Он положил трубку и тут же позвонил в Кони-Айленд, никто не ответил. Тогда он набрал телефон спортзала Доминичи. Трубку снял Хосе.
— В чем дело? — спросил он сонным голосом.
— Я позабочусь, чтобы посылку вручили сегодня же.
— Никакой спешки, — успокоил Хосе. — Сегодня ли, завтра ли, какая разница?
— Я думал, это срочно, — с усилием проговорил Тони.
— Дело в том, что наш друг сегодня не в лучшей форме. И вряд ли придет в нее до послезавтра.
Страх вынудил Тони говорить напрямую, пренебрегая элементарной предосторожностью.
— Объясни!
— Разумеется, объясню.
— Когда?
— Сегодня. Приходи вечером в спортзал.
— Какие-нибудь проблемы?
— Никаких.

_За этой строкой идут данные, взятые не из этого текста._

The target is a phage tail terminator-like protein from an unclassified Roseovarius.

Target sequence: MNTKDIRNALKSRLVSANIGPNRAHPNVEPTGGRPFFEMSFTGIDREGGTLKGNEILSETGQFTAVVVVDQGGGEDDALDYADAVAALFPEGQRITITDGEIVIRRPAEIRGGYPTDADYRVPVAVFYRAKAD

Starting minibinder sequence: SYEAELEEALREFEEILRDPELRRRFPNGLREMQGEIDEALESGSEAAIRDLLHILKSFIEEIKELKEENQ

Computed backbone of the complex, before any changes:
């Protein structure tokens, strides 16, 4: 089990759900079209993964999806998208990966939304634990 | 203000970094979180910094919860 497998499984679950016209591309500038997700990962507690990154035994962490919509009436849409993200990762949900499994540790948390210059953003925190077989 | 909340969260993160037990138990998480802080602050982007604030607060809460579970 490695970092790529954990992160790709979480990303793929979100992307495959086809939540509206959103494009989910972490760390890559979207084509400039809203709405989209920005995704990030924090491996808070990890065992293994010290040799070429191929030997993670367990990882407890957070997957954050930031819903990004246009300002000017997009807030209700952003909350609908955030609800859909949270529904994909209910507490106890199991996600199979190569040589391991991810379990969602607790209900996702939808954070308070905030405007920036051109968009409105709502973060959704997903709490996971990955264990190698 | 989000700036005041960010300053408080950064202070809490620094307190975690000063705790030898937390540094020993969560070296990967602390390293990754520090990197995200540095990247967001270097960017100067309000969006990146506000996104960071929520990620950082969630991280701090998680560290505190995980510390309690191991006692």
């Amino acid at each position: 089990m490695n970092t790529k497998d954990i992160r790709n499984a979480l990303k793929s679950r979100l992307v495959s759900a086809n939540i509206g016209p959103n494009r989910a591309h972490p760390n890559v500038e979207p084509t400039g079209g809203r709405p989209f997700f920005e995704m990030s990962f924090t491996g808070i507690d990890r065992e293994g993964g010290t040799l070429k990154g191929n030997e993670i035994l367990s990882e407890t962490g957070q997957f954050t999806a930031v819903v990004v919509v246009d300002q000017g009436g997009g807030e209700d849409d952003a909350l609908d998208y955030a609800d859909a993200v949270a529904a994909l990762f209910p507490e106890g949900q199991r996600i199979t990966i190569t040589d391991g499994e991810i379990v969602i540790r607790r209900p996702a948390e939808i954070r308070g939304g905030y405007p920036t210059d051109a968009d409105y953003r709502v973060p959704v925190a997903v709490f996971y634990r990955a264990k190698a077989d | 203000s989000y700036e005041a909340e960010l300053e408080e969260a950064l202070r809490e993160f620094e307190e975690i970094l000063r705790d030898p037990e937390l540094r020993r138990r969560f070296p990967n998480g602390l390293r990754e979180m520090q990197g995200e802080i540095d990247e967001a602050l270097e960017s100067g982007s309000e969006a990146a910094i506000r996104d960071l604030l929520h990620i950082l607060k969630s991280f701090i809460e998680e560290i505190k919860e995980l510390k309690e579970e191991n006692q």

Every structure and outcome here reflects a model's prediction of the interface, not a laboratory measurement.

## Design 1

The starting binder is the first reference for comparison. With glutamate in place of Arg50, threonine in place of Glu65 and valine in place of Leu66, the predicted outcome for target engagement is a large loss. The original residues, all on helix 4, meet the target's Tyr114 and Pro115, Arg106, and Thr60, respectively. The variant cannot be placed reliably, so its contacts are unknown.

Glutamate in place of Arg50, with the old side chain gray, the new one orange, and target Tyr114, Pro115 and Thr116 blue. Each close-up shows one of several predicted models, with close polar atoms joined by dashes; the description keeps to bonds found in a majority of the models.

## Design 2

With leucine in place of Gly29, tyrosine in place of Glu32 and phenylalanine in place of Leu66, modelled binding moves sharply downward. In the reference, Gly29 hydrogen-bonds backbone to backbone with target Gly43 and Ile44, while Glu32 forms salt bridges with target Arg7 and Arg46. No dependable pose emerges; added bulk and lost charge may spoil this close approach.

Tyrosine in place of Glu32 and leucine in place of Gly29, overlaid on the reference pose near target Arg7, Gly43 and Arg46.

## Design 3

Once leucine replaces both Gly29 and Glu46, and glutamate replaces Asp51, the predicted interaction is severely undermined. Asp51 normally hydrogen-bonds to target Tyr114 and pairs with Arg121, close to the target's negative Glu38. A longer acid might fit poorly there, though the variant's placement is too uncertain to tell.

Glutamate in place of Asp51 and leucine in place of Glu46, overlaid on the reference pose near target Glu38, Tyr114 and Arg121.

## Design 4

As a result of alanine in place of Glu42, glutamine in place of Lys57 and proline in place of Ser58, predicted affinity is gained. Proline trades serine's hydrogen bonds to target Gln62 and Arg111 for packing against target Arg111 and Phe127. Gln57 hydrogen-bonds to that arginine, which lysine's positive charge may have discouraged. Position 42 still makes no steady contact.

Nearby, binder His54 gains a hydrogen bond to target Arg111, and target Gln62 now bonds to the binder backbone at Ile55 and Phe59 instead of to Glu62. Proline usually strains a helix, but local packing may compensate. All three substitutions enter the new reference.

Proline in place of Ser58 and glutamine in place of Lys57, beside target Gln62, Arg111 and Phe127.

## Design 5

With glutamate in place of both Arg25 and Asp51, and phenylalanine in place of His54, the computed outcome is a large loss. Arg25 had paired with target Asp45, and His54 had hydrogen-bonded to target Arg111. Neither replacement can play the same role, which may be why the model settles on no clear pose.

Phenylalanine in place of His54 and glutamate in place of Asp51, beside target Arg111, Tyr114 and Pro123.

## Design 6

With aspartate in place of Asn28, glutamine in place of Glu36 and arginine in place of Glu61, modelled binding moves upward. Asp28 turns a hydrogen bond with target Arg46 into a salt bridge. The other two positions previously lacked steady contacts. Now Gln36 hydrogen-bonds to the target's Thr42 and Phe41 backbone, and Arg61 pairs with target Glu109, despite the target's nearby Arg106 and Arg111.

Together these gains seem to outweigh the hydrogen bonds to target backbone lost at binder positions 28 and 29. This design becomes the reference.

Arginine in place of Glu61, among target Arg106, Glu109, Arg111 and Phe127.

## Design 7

Все о'кей. — То, что говорит Хосе, звучало убедительно.
— Я подойду к восьми?
— Отлично.
— Может, поужинаем вместе?
— Поужинаем, и я тебе все объясню.
Жизнь возвращалась к нему, и сердце начинало биться ровно. Он убьет Кинничи, и Фрэнк никогда не узнает о его предательстве. Нечего волноваться, тем более что Хосе считает, нет никакой спешки. Вечером все выяснится, а пока в его распоряжении целый день, который можно провести с Аддолоратой. После смерти мужа она упорно избегает Тони. В чем дело? Сегодня он придет, нагруженный подарками, и докажет ей свою любовь.
После смерти отца Нэнси неохотно ходила в школу, ела через силу, через силу жила. Она делала обычные дела автоматически. И до того вялое общение с одноклассниками прервалось совсем. Все они казались ей по-детски наивными, в них не было силы, они плакали по пустякам, не умели хранить тайну. Учительница госпожа Эстер тщетно пыталась понять непростой характер своей ученицы, замкнувшейся в себе окончательно после трагической гибели отца, Калоджеро Пертиначе. Она не спускала глаз с вежливой, молчаливой девочки, но никогда не могла предугадать ее поступков.
Если бы Нэнси не почувствовала в это утро острой боли внизу живота и пустоты в желудке, то мисс Эстер не услышала бы и на этот раз ее голоса. К этим неприятным ощущениям Нэнси добавилась еще и сильная головная боль, словно железное кольцо сдавило виски. Нэнси и при желании не сумела бы объяснить это странное недомогание. Она перестала писать, прижала руки к животу и наклонилась вперед.
Учительница, блондинка с голубыми добрыми глазами и пышной фигурой, перестала диктовать и подошла к Нэнси.